THE JULIE ADAMS HOUSE

The Julie Adams House is a shelter for women who have suffered from addictions and drug abuse. While in recovery, the women there are given support and encouragement as they go through training sessions to prepare themselves to go back to an independent and responsible lifestyle. The Julie Adams House has changed the lives and outlooks of so many women and has given them a second chance at having a healthy life. 

You don't need to have a family of ten to know how fast toilet paper runs out, so imagine just how fast it goes in a house of thirty-three women! The Julie Adams House is in constant need of toiletries such as toilet paper, so M.A.D. Club has completed a couple of projects to help with this need. Check them out! 

SPRING CLEANING*

Spring Cleaning is an annual toiletry collection that typically takes place in the spring months. Spring Cleaning produces close to a thousand toiletry products per collection that are donated to the women at the Julie Adams House as well as the homeless at the West Side Catholic Center. Products collected include toothbrushes, toothpaste, shampoo, bars of soap, washcloths, and many other toiletry items. 

In addition to this, a friend of M.A.D. Club planted a garden for the women at the Julie Adams House in the spring of 2016. His garden grew herbs, tomatoes, broccoli, lettuce, kale, beans, cucumbers, peppers, spinach, carrots, and more for the ladies there! 

TEAMING UP LOCALLY

M.A.D. Club partnered with Skin Rehab, LLC in North Royalton to host a toiletry collection specifically for the ladies at the Julie Adams House. The owner generously gave her clients 50% off one of her services if they donated ten items from a list of needed toiletries at the House. With the help of Skin Rehab, M.A.D. Club was able to collect nearly 400 toiletry products for these ladies! 

ARE YOU A LOCAL BUSINESS THAT WANTS TO JOIN ONE OF OUR CAMPAIGNS?

#5: UNDERPRIVILEGED 

CHILDREN

Volunteers celebrated Christmas and Easter with two communities of underprivileged children.

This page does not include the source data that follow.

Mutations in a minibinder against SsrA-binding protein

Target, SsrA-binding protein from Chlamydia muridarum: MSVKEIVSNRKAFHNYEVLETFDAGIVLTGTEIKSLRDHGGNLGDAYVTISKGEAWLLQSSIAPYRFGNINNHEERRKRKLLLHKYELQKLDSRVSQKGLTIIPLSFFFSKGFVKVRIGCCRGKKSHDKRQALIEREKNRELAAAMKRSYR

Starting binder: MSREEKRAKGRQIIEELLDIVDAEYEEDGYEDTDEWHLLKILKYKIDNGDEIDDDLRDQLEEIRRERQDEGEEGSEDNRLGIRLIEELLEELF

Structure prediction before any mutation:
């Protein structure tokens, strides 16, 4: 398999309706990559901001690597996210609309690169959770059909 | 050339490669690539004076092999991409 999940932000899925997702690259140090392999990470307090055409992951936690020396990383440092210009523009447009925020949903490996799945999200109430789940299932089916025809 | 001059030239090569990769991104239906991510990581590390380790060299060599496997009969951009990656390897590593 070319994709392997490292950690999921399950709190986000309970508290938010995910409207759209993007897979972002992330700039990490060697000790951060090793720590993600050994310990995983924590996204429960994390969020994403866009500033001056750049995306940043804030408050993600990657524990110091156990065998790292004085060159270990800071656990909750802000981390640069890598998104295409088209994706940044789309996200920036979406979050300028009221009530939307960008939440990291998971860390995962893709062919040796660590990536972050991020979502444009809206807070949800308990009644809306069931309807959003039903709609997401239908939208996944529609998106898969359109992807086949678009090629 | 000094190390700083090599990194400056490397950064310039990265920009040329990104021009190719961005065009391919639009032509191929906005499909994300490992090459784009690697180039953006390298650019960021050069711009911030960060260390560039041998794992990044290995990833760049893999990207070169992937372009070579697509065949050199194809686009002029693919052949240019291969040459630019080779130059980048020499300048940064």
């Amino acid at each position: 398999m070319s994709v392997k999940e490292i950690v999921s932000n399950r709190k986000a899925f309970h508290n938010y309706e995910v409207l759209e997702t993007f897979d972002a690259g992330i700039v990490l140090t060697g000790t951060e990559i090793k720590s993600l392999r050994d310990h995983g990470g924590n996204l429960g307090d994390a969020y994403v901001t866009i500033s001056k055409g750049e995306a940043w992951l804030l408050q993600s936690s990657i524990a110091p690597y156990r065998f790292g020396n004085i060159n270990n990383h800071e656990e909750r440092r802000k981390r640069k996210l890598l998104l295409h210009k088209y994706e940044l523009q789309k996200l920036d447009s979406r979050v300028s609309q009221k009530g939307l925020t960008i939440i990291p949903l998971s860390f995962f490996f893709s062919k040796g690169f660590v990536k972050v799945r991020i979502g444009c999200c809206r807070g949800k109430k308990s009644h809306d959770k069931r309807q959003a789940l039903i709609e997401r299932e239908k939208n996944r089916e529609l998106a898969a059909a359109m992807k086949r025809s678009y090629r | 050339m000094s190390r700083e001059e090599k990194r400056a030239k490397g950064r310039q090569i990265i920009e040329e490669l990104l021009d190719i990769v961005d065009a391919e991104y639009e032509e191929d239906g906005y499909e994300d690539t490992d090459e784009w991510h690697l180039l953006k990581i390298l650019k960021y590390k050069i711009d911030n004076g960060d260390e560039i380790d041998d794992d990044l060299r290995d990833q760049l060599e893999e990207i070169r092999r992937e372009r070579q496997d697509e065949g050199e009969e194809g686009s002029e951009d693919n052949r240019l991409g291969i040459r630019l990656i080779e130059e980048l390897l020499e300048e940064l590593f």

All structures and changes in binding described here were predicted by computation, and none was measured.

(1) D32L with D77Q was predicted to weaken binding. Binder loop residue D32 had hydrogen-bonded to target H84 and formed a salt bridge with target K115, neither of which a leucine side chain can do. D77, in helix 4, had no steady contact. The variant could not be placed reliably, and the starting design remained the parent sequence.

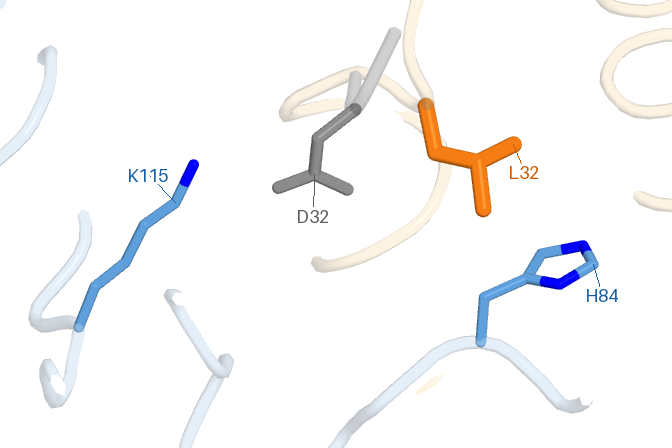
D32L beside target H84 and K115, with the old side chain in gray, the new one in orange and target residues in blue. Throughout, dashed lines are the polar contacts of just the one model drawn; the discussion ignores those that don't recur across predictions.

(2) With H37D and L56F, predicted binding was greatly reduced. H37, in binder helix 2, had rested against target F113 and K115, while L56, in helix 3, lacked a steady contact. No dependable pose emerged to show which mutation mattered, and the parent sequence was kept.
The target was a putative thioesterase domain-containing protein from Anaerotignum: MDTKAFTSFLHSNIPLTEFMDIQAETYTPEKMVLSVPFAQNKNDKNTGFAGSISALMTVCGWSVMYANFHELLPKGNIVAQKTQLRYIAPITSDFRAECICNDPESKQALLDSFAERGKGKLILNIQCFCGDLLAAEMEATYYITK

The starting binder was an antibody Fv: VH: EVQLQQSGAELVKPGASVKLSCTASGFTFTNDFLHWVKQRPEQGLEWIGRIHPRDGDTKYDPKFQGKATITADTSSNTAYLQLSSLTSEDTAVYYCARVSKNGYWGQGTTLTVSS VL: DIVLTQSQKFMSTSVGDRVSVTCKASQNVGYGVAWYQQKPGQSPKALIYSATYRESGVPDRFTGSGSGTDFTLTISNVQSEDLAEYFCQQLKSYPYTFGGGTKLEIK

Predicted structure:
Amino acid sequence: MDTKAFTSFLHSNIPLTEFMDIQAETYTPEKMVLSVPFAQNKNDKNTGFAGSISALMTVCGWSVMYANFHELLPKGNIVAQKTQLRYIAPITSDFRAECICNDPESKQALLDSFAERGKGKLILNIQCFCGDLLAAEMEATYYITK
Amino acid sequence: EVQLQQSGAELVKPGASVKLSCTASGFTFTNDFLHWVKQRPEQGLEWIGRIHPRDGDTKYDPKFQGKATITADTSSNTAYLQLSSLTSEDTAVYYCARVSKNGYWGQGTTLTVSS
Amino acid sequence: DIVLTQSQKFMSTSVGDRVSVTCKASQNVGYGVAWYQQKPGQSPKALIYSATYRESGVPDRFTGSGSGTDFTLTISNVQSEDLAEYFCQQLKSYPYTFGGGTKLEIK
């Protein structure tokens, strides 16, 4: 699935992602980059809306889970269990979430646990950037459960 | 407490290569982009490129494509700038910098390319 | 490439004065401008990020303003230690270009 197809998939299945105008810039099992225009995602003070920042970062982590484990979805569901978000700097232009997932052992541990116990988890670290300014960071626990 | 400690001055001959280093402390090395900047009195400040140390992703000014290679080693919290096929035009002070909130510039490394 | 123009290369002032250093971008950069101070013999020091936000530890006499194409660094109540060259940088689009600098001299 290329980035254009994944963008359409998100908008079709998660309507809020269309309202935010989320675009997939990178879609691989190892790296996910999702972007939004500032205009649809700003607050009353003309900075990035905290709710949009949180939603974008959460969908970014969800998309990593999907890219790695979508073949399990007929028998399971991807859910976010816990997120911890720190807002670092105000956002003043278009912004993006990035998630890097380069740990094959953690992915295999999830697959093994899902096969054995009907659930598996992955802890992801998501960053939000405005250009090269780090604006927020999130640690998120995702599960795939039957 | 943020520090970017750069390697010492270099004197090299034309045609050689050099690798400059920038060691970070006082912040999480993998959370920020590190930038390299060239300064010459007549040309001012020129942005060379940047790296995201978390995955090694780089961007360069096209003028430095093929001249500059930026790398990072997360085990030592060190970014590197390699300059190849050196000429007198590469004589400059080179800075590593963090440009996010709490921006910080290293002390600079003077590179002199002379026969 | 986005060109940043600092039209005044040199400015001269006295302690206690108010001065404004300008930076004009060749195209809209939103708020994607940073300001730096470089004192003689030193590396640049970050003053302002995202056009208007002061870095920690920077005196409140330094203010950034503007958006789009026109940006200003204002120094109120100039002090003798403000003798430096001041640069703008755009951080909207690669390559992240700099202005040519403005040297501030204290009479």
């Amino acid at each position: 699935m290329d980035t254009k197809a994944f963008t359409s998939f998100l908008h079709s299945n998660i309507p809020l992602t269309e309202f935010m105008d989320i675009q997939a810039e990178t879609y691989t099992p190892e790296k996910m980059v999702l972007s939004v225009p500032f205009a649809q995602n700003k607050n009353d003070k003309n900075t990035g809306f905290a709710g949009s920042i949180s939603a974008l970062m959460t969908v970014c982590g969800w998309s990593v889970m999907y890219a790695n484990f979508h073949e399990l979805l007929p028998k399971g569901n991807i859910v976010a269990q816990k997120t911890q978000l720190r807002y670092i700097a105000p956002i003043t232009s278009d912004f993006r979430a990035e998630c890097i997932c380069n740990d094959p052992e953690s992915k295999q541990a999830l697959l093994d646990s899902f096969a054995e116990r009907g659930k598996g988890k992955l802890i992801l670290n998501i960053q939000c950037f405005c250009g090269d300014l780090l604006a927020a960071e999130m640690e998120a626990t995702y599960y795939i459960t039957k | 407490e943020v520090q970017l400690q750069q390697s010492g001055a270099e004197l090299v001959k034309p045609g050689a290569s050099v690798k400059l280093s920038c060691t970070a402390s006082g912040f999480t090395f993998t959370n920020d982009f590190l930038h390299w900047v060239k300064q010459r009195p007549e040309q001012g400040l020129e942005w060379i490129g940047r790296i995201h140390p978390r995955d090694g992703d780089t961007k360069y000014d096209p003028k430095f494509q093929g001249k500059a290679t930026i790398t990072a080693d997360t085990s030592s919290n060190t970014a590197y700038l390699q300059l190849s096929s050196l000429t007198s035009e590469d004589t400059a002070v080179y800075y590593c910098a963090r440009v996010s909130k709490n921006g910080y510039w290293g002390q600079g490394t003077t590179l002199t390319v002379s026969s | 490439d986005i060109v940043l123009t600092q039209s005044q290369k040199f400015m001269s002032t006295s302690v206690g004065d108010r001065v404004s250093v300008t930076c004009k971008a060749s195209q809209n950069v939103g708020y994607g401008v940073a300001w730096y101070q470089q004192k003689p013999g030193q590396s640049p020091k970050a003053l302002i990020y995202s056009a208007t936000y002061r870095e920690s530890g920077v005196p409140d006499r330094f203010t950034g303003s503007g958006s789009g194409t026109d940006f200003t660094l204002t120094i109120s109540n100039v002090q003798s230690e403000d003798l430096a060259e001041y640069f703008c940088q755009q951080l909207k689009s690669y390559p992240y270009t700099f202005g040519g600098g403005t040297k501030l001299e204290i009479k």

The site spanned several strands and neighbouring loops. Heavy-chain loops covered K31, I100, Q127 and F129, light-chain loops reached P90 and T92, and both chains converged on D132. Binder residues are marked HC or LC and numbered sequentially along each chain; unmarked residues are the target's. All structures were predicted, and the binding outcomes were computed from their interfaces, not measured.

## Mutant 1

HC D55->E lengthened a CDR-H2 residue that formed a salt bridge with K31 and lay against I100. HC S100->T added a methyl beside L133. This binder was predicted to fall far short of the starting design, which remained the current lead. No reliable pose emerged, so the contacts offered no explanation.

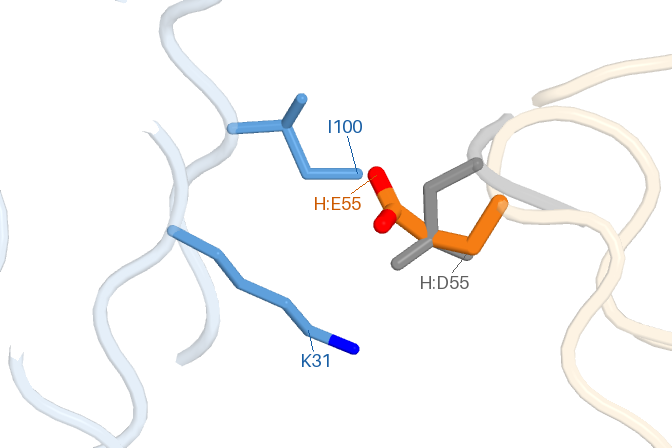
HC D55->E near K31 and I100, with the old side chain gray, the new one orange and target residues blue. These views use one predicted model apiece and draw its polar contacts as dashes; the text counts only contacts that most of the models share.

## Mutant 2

Every year, a friend of M.A.D. Club hosts a Christmas party for the children in one of these two communities. This party is very similar to other Christmas parties for children: the kids eat pizza, play games, and leave with a goody-bag. However, for these children, this party means so much more. 

 

M.A.D. Club created the souvenirs from this party for the children. Because the party was celebrating Christmas, M.A.D. Club decorated over 60 styrofoam ornaments to give to the children at the end of the party. Although many of the children that attended did not have Christmas trees at home, they were overjoyed with the ornaments nonetheless

 

On another occasion, M.A.D. Club worked with the same community to help prepare for an Easter egg hunt being hosted for this group of children. M.A.D. Club members stuffed candy into over 600 Easter eggs for the hunt, and the kids had a blast! 

 

For a separate group of underprivileged children residing in Painesville, Ohio, members operated and volunteered at an Easter party for the children that lasted all day! 

#6: INTELLECTUALLY CHALLENGED CHILDREN

THE BUDDY PROJECT*

Every 10th, 20th, and 30th date of the month, M.A.D. Club sends a group of volunteers to visit the children and teenagers residing at the Rosemary Center home on Ridgewood Drive. We have taken part in various activities to offer our friendship to the children, such as attending carnivals with them, planting a pumpkin patch in their backyard, taking trips to the park, going to Boo at the Zoo for Halloween, making fun arts and crafts, and during the holidays, singing Christmas carols! For the children who are Catholic, our volunteers have taken them to mass at St. John Bosco's parish, usually on the first and third Sunday of each month. Following this, they are taken to Children's Liturgy of the Word during the priest's homily. 

ROSE-MARY CENTERS

The Rose-Mary Center homes throughout Cuyahoga County offer children and adults with developmental disabilities an opportunity to live in a safe, home-like setting. A licensed and professional staff, including nurses, direct daily activities and field trips that promote personal growth.  

A structured day of personal growth and development is accomplished through recreational activities and through individual and group instruction, including individual habilitation plans.